Prompt -> Reproduce only what runs from the line containing "Step 7 is T56->Q" to the line containing "Step 9, G52->L" in the records below, inclusive. Keep it exact, and keep the pictures out.

Records provided ->
● ● ● ● ●

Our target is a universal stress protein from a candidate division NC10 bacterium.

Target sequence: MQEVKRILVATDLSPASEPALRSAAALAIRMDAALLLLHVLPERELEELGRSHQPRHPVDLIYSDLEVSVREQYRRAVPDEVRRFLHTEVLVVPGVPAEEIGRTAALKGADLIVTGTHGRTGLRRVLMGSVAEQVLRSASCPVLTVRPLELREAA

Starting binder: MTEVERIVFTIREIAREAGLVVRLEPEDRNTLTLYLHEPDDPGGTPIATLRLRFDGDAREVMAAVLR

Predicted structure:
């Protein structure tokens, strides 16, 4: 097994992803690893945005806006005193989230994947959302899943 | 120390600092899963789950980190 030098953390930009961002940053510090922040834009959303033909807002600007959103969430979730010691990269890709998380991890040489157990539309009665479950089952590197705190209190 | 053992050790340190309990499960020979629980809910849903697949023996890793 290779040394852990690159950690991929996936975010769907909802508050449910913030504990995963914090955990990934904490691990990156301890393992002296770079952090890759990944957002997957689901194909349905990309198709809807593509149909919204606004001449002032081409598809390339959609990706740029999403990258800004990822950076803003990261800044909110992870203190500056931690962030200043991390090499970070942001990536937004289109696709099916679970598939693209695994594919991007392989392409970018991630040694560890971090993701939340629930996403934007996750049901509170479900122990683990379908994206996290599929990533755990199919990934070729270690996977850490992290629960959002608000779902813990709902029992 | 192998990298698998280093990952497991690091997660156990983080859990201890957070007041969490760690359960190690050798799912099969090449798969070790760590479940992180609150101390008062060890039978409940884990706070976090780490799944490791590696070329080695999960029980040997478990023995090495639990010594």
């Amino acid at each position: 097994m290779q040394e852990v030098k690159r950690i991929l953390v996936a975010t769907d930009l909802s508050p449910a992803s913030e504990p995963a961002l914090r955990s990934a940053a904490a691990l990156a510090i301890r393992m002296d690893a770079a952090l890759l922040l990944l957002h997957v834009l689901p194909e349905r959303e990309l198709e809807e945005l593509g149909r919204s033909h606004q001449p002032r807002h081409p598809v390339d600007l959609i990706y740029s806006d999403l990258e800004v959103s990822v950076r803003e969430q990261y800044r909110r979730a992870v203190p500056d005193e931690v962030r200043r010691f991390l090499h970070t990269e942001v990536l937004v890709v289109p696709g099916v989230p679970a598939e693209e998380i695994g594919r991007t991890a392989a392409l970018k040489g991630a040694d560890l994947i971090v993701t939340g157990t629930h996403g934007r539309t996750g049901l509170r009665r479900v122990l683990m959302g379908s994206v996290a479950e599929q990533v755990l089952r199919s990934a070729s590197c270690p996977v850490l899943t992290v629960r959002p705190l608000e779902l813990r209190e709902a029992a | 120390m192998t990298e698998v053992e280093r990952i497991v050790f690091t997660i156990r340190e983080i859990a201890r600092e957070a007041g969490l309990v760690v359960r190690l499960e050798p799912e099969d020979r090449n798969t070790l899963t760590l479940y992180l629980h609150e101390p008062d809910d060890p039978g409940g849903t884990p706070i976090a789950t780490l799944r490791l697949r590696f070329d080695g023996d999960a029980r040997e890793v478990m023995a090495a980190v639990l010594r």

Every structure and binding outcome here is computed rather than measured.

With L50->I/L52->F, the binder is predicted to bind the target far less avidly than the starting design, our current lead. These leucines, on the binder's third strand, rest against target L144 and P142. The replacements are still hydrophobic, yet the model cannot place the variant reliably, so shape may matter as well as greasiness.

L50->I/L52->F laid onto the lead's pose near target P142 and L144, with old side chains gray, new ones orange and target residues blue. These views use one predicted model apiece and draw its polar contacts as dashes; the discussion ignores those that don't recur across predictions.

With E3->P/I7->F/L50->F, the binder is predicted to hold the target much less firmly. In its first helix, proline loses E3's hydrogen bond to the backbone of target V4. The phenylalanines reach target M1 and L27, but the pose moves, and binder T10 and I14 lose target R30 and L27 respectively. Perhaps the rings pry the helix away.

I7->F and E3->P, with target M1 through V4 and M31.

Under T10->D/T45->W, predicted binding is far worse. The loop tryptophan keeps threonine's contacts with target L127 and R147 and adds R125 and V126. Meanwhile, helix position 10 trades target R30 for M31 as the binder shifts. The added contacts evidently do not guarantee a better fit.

● ● ● ● ●

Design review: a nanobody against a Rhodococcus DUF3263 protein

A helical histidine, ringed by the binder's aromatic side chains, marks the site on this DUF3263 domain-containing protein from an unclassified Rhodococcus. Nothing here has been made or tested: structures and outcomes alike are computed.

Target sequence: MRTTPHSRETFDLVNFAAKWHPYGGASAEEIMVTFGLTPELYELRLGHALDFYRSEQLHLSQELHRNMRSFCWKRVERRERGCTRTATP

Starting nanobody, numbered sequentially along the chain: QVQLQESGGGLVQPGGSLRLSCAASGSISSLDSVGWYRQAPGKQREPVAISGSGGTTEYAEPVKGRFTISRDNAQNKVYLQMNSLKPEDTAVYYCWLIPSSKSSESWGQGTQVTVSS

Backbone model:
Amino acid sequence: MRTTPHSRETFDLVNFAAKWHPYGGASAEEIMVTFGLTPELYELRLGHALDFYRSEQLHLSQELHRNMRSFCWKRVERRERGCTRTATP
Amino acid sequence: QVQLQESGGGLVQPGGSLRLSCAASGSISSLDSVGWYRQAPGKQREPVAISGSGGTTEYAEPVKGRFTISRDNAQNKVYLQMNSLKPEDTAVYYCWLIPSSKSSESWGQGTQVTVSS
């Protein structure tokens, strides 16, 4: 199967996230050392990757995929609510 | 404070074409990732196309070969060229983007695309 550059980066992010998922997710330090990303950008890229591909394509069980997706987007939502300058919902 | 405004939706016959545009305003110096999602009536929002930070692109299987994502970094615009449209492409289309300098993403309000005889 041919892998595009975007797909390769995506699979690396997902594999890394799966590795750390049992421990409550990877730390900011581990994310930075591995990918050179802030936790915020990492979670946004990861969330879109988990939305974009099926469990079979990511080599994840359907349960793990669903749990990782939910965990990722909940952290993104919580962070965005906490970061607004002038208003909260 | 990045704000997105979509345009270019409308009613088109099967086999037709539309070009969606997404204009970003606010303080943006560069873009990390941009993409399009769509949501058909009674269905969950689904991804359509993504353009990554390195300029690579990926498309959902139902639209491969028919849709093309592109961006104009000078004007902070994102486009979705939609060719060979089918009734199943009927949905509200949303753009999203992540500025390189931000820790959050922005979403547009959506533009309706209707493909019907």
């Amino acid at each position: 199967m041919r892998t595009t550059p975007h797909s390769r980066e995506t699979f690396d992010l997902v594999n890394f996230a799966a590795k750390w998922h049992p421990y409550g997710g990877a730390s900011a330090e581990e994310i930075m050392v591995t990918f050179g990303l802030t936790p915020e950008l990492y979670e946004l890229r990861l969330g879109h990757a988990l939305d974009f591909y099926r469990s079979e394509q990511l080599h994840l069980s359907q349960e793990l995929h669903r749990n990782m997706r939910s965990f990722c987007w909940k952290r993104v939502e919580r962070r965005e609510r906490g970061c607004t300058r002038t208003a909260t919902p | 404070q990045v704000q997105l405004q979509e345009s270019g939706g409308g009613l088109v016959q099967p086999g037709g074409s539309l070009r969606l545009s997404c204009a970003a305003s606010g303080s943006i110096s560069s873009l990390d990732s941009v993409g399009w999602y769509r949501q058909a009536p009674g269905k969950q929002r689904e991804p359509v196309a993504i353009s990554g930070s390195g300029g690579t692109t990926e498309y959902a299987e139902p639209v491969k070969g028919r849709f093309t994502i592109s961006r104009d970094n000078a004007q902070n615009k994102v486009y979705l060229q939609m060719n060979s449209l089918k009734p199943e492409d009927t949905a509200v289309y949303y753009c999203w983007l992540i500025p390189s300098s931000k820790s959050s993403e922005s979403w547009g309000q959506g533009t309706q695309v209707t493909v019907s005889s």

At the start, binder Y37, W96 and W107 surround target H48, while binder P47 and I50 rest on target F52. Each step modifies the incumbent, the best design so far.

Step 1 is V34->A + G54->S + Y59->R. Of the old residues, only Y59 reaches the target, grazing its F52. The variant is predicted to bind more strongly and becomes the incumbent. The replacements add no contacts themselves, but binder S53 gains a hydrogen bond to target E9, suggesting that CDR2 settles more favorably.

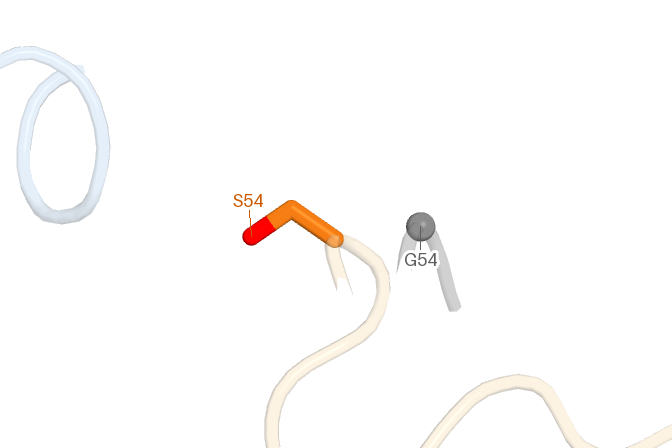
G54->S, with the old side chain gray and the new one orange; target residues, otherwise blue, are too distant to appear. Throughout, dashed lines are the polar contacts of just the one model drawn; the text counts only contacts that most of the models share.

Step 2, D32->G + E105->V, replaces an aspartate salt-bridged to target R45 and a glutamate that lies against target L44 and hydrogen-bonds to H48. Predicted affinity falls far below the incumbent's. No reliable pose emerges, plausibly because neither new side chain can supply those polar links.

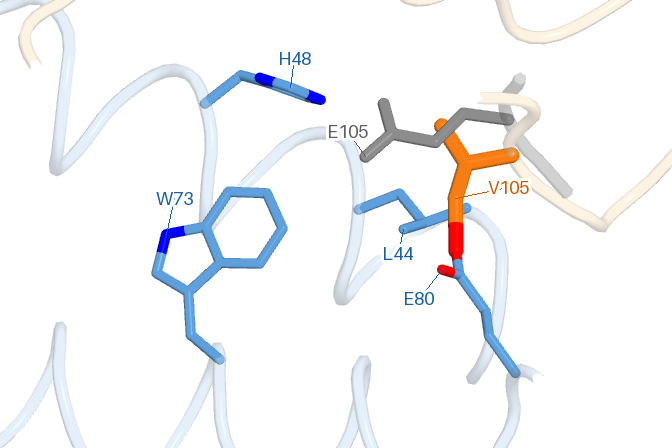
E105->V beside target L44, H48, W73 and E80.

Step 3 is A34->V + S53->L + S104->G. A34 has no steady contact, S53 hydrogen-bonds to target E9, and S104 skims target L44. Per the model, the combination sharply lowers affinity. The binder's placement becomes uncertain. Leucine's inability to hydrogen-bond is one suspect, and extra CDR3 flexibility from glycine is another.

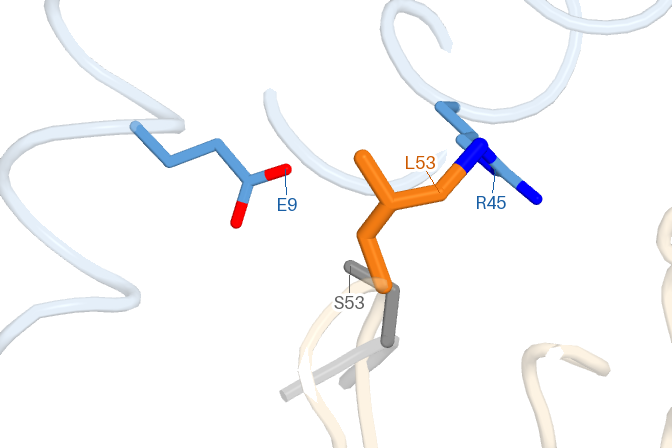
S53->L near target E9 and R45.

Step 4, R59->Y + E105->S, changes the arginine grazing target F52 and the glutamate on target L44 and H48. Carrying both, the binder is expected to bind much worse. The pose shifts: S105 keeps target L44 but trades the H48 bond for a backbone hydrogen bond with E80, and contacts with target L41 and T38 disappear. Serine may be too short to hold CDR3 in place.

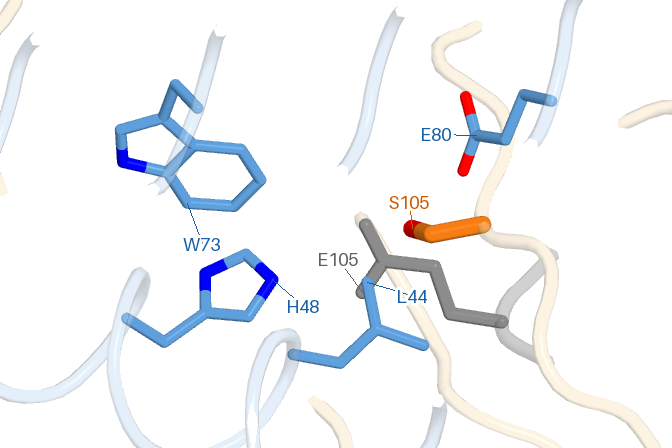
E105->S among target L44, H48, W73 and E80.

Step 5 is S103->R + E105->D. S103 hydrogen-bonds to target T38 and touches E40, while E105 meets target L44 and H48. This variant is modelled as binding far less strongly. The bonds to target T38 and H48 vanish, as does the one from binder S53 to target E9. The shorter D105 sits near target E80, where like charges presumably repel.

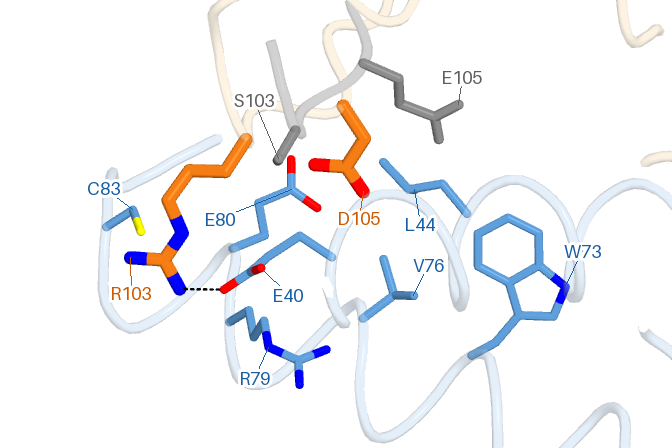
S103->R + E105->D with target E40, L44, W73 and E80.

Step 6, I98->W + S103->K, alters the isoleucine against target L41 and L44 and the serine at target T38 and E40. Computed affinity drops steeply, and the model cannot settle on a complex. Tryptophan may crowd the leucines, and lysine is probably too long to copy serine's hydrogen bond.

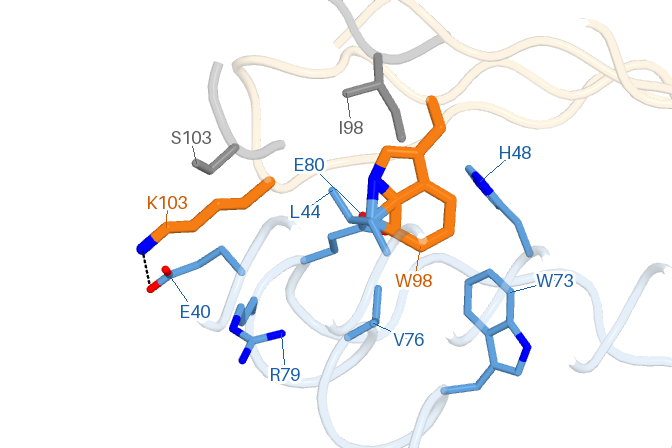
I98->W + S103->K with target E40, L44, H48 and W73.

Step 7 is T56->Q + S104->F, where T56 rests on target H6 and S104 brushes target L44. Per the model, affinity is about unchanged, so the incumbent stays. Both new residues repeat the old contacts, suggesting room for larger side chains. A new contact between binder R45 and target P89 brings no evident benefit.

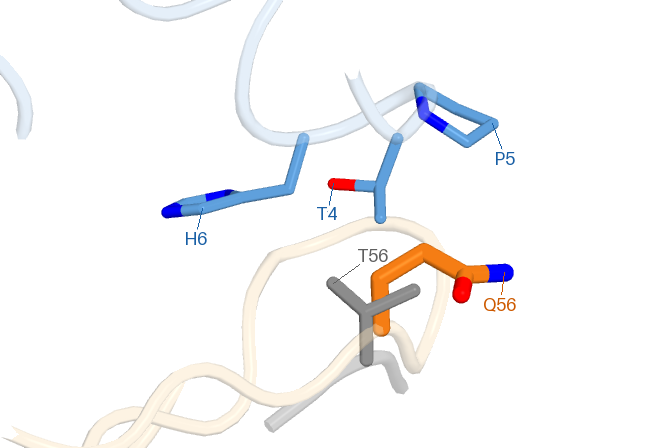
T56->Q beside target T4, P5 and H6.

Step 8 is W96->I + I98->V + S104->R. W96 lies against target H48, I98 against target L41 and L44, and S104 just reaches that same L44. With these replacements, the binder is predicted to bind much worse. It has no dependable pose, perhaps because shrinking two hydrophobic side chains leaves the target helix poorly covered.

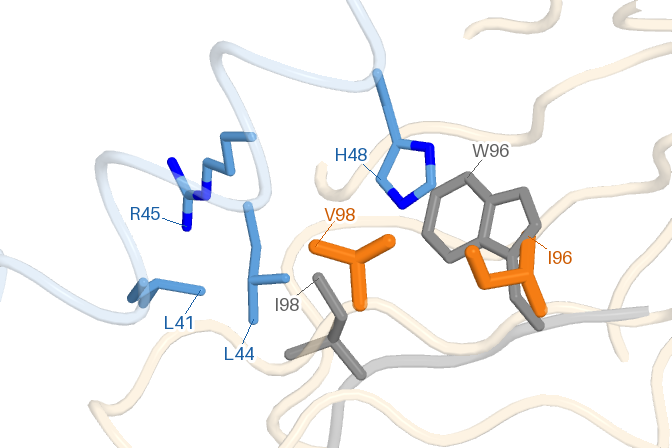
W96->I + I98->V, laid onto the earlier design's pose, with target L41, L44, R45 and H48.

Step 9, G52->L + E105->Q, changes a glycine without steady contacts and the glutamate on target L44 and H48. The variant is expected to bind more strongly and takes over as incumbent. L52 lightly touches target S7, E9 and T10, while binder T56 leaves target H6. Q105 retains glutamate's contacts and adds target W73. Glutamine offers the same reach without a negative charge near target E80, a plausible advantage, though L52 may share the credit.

● ● ● ● ●

Task result ->
Step 7 is T56->Q + S104->F, where T56 rests on target H6 and S104 brushes target L44. Per the model, affinity is about unchanged, so the incumbent stays. Both new residues repeat the old contacts, suggesting room for larger side chains. A new contact between binder R45 and target P89 brings no evident benefit.

T56->Q beside target T4, P5 and H6.

Step 8 is W96->I + I98->V + S104->R. W96 lies against target H48, I98 against target L41 and L44, and S104 just reaches that same L44. With these replacements, the binder is predicted to bind much worse. It has no dependable pose, perhaps because shrinking two hydrophobic side chains leaves the target helix poorly covered.

W96->I + I98->V, laid onto the earlier design's pose, with target L41, L44, R45 and H48.

Step 9, G52->L + E105->Q, changes a glycine without steady contacts and the glutamate on target L44 and H48. The variant is expected to bind more strongly and takes over as incumbent. L52 lightly touches target S7, E9 and T10, while binder T56 leaves target H6. Q105 retains glutamate's contacts and adds target W73. Glutamine offers the same reach without a negative charge near target E80, a plausible advantage, though L52 may share the credit.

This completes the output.